Dataset excerpts
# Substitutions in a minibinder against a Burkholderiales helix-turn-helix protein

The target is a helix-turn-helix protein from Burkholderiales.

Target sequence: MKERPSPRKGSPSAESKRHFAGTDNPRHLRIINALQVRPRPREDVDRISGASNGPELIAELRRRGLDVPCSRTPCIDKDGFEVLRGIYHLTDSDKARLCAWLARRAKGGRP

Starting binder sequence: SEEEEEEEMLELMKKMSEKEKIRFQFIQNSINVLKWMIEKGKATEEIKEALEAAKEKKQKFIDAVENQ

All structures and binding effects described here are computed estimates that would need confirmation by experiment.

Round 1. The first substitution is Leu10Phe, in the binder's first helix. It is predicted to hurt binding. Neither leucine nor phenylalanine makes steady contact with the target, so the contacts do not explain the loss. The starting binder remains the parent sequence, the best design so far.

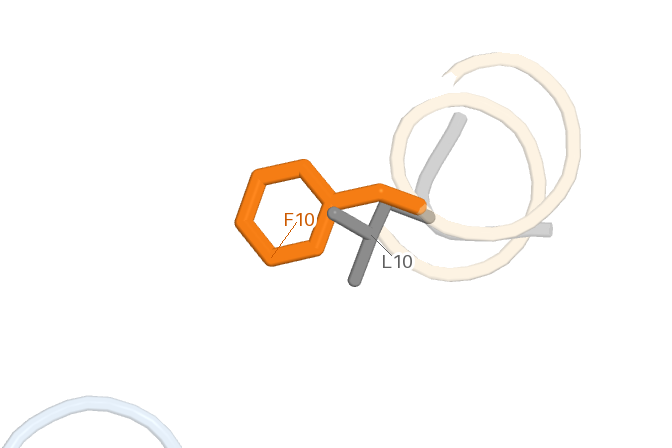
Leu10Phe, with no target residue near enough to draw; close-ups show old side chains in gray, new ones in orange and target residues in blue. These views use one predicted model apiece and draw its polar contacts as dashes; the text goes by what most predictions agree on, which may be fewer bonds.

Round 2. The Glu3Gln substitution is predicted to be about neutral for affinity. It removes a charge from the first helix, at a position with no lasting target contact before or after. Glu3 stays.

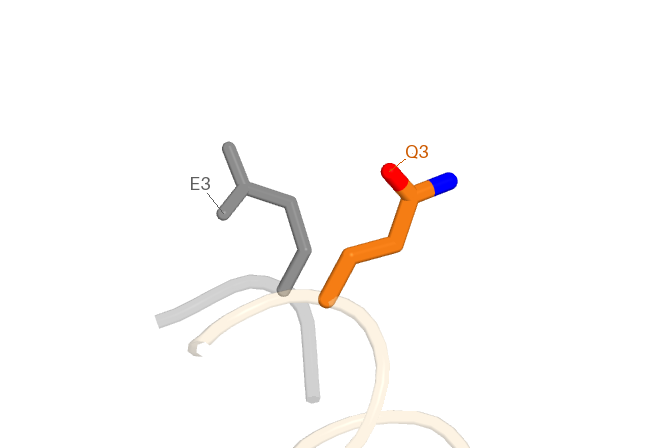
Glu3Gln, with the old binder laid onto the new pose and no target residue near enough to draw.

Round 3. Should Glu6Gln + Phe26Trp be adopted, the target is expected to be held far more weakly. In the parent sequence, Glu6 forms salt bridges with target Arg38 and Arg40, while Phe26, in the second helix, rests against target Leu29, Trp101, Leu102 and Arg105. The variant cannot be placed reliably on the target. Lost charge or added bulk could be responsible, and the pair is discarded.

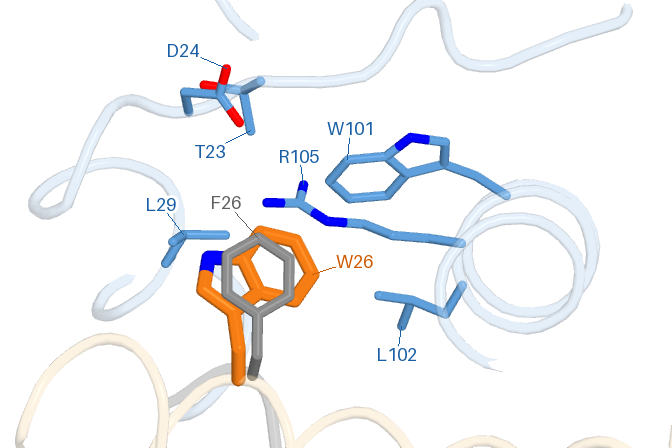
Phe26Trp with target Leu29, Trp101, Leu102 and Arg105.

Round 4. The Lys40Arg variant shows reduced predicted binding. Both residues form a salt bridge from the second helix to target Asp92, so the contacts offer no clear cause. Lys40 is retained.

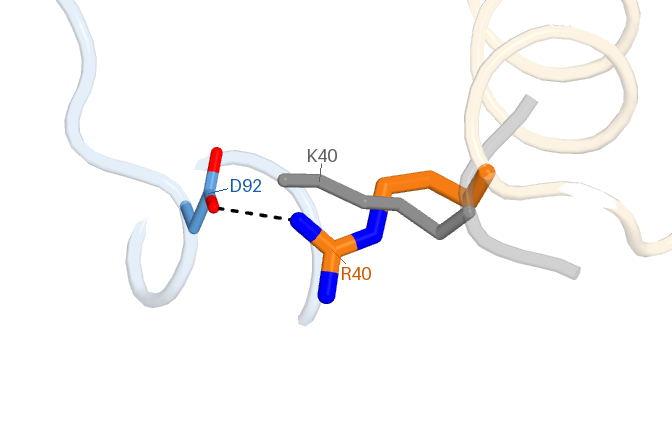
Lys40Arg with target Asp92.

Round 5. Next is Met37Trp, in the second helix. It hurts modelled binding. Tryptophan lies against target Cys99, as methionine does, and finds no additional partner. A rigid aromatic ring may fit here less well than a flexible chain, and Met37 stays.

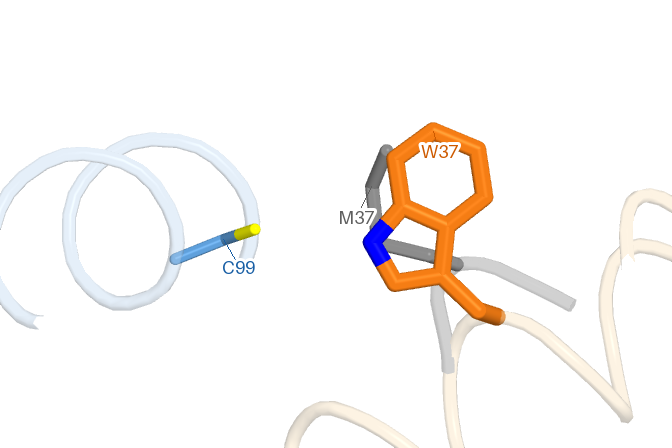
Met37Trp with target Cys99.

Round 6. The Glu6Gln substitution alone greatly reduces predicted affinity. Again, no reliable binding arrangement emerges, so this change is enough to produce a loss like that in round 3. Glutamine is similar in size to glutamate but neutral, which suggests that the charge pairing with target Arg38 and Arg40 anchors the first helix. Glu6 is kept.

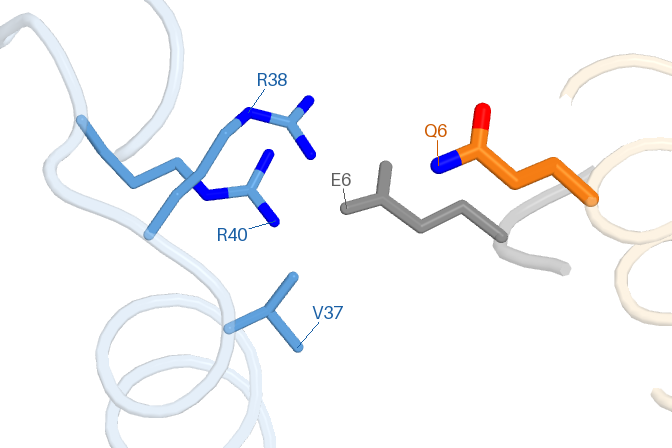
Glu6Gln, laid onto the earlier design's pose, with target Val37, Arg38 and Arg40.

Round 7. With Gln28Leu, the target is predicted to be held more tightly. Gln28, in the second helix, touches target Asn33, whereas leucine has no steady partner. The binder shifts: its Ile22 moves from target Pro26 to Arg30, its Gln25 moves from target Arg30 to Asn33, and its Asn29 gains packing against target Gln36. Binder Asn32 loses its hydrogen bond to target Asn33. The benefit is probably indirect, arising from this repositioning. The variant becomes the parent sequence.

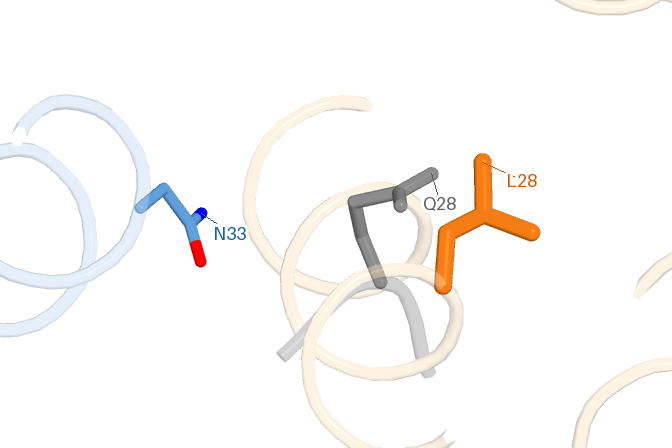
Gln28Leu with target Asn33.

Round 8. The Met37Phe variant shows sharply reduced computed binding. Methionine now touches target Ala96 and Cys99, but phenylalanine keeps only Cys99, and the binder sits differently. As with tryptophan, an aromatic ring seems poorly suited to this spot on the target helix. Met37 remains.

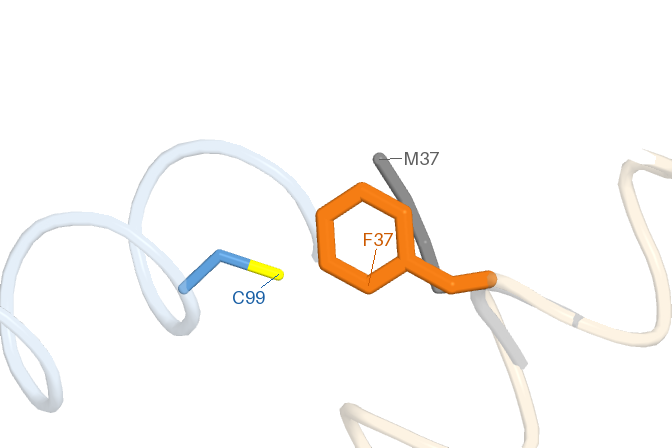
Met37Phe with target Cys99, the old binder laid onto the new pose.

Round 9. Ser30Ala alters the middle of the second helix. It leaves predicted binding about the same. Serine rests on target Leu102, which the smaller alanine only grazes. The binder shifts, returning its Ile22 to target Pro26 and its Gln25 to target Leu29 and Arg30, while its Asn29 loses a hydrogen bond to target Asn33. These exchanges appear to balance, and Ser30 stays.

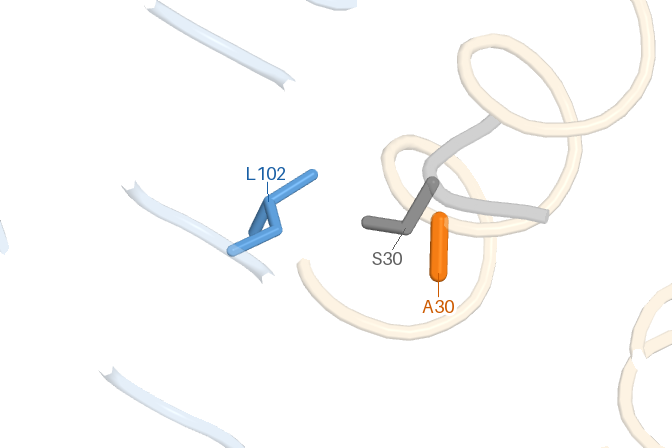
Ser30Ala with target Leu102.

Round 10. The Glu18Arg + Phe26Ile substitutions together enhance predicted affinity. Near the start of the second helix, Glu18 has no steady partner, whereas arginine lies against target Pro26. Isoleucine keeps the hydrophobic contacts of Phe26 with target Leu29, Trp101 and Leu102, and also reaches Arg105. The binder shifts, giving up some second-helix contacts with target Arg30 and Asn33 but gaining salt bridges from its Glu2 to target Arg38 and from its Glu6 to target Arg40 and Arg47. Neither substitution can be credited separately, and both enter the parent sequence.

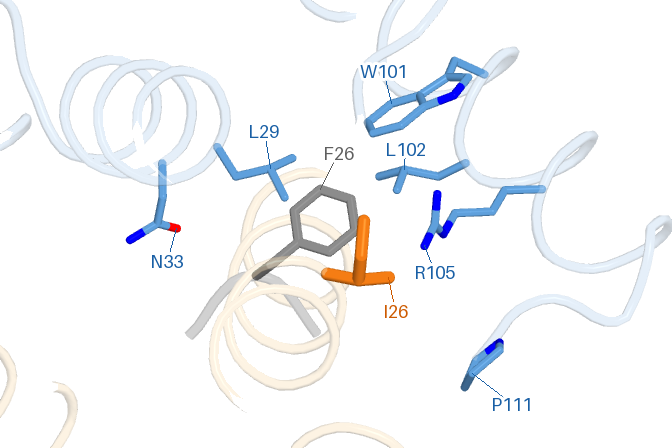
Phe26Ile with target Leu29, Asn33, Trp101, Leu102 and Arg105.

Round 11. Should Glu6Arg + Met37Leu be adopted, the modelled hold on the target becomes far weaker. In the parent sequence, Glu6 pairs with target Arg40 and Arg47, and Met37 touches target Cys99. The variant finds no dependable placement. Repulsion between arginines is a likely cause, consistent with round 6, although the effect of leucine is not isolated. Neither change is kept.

▶ _Work item_
What you write out is the stretch of entries from the line containing "Round 7. With" to the line containing "Met37Phe with target", word for word, with both end lines and no pictures.

▶ _Solution to this exercise_
Round 7. With Gln28Leu, the target is predicted to be held more tightly. Gln28, in the second helix, touches target Asn33, whereas leucine has no steady partner. The binder shifts: its Ile22 moves from target Pro26 to Arg30, its Gln25 moves from target Arg30 to Asn33, and its Asn29 gains packing against target Gln36. Binder Asn32 loses its hydrogen bond to target Asn33. The benefit is probably indirect, arising from this repositioning. The variant becomes the parent sequence.

Gln28Leu with target Asn33.

Round 8. The Met37Phe variant shows sharply reduced computed binding. Methionine now touches target Ala96 and Cys99, but phenylalanine keeps only Cys99, and the binder sits differently. As with tryptophan, an aromatic ring seems poorly suited to this spot on the target helix. Met37 remains.

Met37Phe with target Cys99, the old binder laid onto the new pose.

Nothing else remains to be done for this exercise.